City officials say 93 percent are working and recording at any given time.

But City Controller Alan Butkovitz told City Council yesterday that one-third of the cameras are broken, and some that work aren't even being monitored by human beings.

Butkovitz said two reviews of the cameras by his office - in June 2012 and May 2013 - turned up the same results.

"One of the problems is nobody's watching the video as it happens in Philadelphia, anyway," Butkovitz said during a hearing for his office's proposed $8.3 million fiscal year 2016 budget.

"Citizens were assured that we could afford to have a lower level of police manpower because we'd have the greater efficiency of the technology. But really, the practice is to just look at the video after an incident happens to see if you can identify perpetrators rather than to see whether there's a real-time situation where you can deploy added force and maybe save somebody's life," he said.

Butkovitz added that the city "had absolutely no maintenance or response plan" for its cameras.

"It takes up to five days for the city to fix a camera," he said.

In response to a question from Councilman Curtis Jones, Butkovitz said the city of Baltimore had a strict 24-hour response time in which to fix its cameras.

Philadelphia director of public safety Mike Resnick said Butkovitz was wrong about the number of working cameras and the maintenance of the cameras, and was unrealistic about how the cameras should be monitored.

"The controller is absolutely incorrect. I have no idea what information the controller is looking at, but he is not looking at the truth, he is not looking at the facts," Resnick told reporters.

Resnick placed the number of operational cameras at 93 percent, the same number Police Commissioner Charles Ramsey cited during a Council hearing last week.

As for maintenance, Resnick said, for about two years the city has had a contract with a private company that troubleshoots and repairs cameras as soon as problems are detected.

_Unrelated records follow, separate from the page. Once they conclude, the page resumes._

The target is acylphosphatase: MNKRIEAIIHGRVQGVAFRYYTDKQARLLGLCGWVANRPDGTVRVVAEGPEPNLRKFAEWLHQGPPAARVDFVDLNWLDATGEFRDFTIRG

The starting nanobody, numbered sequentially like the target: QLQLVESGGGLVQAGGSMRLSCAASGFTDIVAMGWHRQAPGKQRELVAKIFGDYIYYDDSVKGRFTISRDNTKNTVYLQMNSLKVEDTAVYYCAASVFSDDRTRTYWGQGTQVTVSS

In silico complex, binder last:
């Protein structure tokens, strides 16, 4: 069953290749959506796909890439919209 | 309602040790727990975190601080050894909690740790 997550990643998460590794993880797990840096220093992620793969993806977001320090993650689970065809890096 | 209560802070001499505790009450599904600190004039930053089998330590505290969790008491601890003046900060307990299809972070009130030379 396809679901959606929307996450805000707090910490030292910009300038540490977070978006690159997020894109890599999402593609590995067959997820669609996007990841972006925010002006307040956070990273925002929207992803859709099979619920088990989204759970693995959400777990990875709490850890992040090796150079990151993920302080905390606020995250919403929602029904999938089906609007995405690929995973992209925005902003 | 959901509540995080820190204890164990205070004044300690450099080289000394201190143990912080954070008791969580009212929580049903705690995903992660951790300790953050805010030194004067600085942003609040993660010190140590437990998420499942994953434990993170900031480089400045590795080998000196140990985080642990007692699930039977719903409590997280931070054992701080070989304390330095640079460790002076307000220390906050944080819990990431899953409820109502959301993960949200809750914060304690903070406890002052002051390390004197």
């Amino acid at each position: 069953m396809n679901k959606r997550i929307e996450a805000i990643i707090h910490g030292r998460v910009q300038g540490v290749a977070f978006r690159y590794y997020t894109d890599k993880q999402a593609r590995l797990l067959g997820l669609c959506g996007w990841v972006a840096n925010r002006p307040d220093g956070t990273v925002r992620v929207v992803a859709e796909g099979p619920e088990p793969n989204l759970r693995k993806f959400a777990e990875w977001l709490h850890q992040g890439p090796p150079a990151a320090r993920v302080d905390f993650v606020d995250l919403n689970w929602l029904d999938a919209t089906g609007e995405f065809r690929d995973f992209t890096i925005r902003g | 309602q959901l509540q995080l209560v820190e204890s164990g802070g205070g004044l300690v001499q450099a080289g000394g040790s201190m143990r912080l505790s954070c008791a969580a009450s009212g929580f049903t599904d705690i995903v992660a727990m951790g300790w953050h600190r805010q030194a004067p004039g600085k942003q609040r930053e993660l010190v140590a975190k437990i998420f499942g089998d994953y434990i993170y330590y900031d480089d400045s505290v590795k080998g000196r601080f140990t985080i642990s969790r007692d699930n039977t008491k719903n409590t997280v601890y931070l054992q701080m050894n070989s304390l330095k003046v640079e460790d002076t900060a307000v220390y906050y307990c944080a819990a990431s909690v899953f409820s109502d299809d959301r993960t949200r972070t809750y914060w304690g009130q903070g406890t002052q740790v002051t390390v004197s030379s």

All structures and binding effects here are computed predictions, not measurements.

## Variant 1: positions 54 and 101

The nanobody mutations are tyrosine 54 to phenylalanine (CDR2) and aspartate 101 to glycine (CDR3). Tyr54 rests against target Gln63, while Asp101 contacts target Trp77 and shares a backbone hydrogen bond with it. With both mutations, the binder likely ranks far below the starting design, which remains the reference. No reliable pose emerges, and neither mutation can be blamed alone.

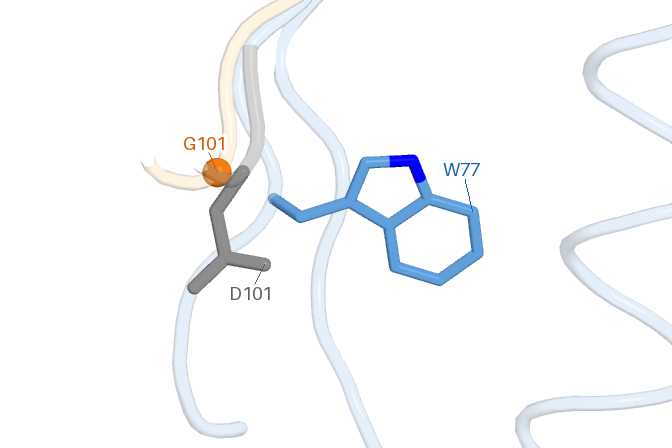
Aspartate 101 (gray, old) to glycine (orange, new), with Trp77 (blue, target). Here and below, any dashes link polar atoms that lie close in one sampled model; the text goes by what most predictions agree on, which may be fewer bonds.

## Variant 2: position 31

In addition to the 250 city-owned cameras, the city has access to more than 4,000 others owned by SEPTA, Amtrak, universities and others, Resnick said.

Although all of the cameras are connected to the city's Real-Time Crime Center, where police monitor them, he said, there are limitations.

"No system has people sitting there watching thousands and thousands of cameras. You know how many people you would need to do that? It's unrealistic," Resnick said, adding that the cameras are still important tools for documenting and solving crimes.